The theory that the horns were drinking-horn mounts, never joined to the cap in ancient times, was first proposed by Professors Piggott and Atkinson in 1955, and was widely accepted for about three decades, leading to the horns being detached from the cap and displayed separately. The single surviving bird's head terminal is comparable to much later early medieval examples from Anglo-Saxon burials (for example from Sutton Hoo and the Taplow burial) as well as Irish and Pictish contexts, which are either known or assumed to have decorated the tips of drinking-horns. However the theory depended on the assumption that the holes and rivets used to attach the horns to the cap were all the work of a 19th-century restorer. Subsequent investigation suggested that this was not in fact the case, and "opinion has swung back" to support the original reconstruction, and by the late 1960s Piggott and Atkinson preferred "to think of the horns as yoke-terminals" for chariots. The possibility remains that the horns were made for a different function, but later attached to the cap at some time before its deposit.

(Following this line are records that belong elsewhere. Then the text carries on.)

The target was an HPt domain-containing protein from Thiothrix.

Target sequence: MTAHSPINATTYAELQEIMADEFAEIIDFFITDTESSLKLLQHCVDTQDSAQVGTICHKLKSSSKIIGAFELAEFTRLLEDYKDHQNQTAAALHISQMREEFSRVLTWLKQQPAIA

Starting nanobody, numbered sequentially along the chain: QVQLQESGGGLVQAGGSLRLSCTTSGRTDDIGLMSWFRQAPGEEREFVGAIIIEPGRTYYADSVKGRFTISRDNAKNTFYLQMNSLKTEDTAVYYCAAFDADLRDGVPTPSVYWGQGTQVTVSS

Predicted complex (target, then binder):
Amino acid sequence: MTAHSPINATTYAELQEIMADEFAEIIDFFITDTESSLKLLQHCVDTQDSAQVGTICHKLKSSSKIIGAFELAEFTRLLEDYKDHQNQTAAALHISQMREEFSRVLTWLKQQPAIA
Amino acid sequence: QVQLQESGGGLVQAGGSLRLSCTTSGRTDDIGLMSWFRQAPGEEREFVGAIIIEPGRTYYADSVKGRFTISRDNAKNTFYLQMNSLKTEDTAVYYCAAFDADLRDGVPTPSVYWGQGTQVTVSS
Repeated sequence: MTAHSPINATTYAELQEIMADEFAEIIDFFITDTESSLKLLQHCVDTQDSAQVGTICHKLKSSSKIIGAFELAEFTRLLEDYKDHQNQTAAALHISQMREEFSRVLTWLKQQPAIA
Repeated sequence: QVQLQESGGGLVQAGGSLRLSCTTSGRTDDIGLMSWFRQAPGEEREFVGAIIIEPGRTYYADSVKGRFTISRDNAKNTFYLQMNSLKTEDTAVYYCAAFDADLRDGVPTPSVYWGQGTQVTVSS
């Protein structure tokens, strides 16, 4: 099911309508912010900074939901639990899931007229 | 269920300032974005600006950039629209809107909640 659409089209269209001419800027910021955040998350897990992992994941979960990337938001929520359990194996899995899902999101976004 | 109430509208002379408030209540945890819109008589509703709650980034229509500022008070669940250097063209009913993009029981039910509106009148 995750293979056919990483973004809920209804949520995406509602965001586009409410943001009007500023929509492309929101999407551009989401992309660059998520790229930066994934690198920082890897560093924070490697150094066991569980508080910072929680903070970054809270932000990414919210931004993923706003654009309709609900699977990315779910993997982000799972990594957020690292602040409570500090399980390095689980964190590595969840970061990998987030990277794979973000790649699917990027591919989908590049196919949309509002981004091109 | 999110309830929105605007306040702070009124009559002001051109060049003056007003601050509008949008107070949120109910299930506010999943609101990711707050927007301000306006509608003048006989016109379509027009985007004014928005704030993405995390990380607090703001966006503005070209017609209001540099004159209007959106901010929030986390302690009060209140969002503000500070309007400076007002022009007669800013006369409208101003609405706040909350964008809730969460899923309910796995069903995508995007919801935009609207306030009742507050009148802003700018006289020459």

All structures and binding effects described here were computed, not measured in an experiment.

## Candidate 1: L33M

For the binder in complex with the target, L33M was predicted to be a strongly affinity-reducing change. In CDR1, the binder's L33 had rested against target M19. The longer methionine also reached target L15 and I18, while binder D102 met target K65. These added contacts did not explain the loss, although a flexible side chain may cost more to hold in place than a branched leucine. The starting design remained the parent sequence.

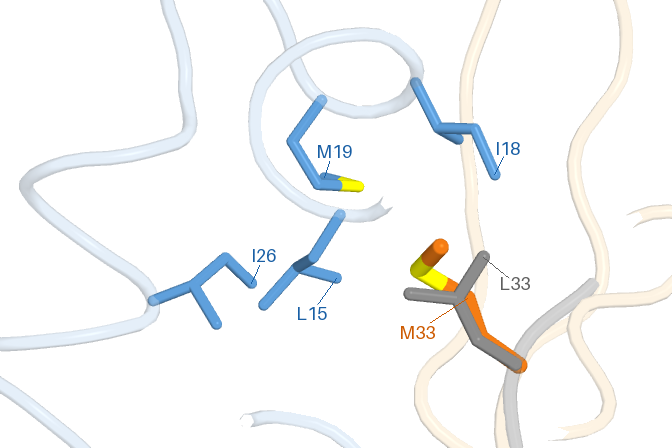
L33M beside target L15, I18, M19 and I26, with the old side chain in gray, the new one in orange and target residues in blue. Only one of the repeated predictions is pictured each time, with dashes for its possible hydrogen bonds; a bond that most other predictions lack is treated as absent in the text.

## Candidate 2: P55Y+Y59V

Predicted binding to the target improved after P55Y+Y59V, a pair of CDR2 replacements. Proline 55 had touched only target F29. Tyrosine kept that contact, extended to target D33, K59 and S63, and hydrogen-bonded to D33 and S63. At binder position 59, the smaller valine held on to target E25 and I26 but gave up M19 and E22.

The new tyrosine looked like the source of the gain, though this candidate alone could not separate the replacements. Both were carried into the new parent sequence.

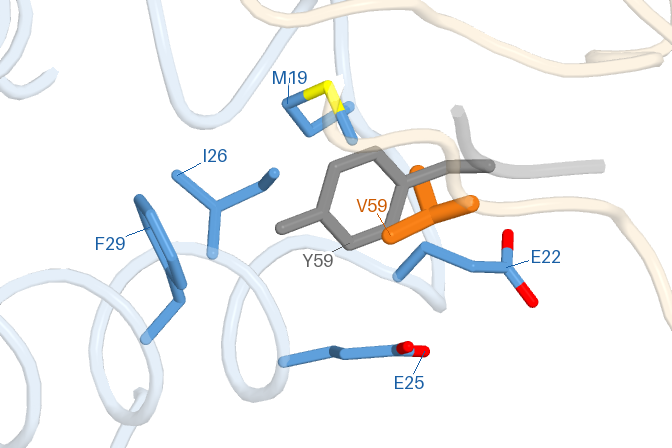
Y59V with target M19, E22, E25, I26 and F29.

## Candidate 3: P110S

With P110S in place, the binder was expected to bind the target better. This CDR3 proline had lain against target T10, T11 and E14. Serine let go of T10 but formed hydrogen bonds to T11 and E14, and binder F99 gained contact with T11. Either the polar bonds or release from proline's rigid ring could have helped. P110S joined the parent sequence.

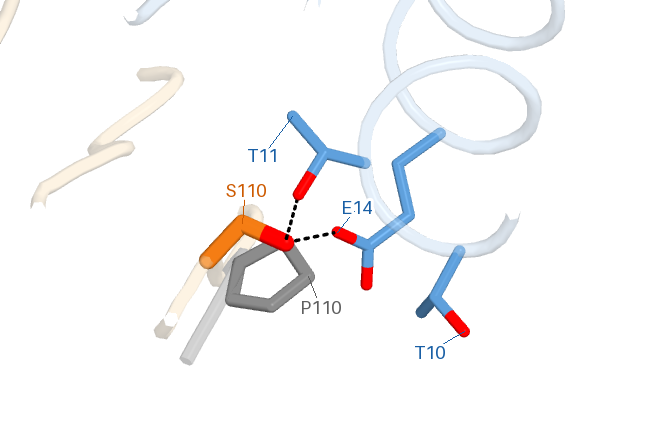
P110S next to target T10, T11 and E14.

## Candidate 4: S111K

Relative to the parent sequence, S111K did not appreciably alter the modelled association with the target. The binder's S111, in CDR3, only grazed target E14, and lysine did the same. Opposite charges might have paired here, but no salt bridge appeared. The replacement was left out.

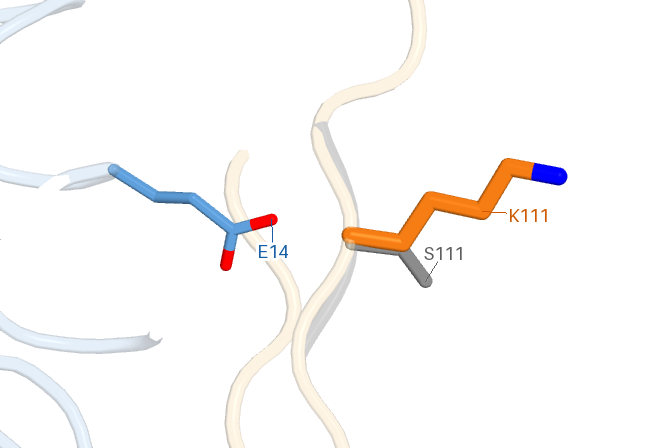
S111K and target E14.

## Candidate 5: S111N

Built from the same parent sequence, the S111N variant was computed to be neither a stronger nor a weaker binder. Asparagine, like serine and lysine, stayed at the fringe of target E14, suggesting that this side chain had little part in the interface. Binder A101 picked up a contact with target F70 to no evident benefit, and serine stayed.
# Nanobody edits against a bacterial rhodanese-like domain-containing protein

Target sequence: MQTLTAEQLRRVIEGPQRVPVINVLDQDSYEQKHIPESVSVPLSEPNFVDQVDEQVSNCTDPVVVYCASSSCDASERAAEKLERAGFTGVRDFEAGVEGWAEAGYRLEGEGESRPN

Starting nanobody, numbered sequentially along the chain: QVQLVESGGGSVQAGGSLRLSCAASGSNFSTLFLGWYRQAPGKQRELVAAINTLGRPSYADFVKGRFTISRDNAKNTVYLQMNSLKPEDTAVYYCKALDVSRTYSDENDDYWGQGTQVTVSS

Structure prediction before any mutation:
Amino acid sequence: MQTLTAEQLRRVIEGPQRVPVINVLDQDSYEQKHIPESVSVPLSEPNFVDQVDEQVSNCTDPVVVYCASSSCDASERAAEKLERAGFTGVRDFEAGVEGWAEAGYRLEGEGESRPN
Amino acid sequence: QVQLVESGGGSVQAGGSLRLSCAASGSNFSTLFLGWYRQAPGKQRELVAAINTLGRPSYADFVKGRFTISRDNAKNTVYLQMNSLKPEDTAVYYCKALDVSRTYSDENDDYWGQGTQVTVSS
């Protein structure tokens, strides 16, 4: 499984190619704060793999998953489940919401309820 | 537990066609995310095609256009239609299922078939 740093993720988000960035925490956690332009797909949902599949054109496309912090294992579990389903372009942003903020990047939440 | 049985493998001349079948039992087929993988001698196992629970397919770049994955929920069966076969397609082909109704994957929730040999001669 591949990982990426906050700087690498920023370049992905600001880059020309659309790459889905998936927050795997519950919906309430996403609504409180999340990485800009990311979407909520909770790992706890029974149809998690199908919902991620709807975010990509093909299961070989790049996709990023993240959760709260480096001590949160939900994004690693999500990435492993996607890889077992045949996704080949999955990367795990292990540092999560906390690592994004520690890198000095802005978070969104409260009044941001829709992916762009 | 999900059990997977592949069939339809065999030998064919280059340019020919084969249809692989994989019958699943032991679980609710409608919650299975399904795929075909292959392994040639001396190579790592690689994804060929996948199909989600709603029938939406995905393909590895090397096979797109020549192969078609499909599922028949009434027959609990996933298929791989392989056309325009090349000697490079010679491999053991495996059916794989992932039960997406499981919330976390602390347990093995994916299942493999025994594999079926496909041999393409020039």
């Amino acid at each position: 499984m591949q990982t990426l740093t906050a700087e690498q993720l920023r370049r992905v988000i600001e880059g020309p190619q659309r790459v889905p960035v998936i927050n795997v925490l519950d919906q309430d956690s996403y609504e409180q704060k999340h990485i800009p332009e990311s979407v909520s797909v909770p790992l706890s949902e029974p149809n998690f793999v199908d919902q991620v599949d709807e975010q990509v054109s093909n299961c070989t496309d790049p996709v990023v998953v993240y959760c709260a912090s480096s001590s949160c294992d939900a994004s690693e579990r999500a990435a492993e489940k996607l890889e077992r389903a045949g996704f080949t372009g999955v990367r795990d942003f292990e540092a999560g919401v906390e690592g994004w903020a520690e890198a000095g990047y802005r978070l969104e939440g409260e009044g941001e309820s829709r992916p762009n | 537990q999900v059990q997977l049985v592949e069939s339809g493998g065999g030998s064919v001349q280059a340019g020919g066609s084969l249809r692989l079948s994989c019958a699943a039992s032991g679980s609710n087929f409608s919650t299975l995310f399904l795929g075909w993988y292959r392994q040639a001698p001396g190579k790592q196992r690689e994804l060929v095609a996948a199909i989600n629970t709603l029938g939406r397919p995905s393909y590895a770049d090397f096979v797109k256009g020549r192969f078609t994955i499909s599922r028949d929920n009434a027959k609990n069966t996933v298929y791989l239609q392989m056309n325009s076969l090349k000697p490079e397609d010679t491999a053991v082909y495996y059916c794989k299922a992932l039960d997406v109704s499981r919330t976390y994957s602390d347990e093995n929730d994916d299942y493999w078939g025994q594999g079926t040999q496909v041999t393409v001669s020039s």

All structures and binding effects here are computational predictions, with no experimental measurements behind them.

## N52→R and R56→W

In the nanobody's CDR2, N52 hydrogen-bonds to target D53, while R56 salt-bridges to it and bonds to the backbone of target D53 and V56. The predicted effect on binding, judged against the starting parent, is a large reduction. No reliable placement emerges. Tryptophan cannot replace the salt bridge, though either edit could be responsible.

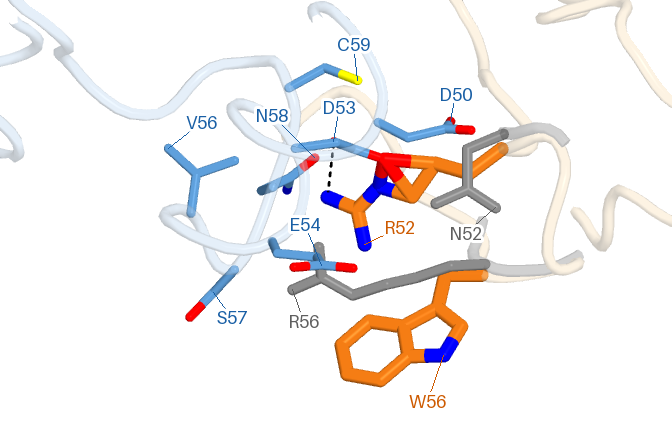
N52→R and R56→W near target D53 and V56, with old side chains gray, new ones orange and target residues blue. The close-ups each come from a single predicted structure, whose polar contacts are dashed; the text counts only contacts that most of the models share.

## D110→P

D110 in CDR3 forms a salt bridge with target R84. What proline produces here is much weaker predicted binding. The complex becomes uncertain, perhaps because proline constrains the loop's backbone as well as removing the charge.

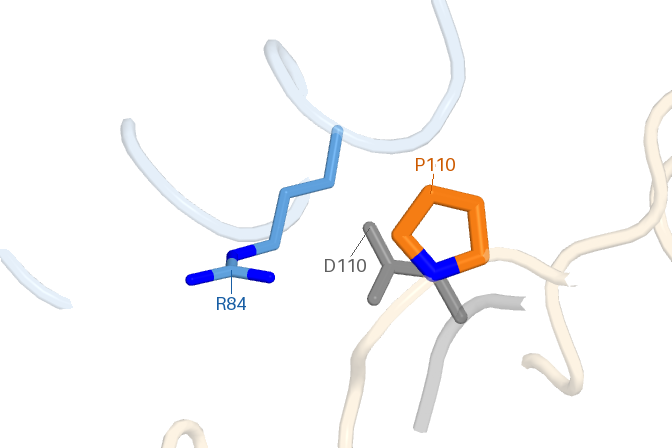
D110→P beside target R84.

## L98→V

Though no actual comparable finds have been made, some parallels have been suggested in representations of similar caps, including a figure of the mythical horse Pegasus on a coin of Tasciovanus, the largely Romanized chief who ruled the Catuvellauni from Verlamion (St Albans) between about 20 BC and 9 AD, and was the father of Cymbeline. The Pegasus appears to wear a cap from which rise two knobbed horns. The remains of horses found in the graves of the Iron Age Pazyryk culture in Siberia were fitted with masks in the shape of stag heads, complete with antlers (another example) or horns (another example). In July 2015, an Iron Age burial of carefully arranged animal bones that included a horse's skull with a cow's horn on its forehead was unearthed in Dorset, England.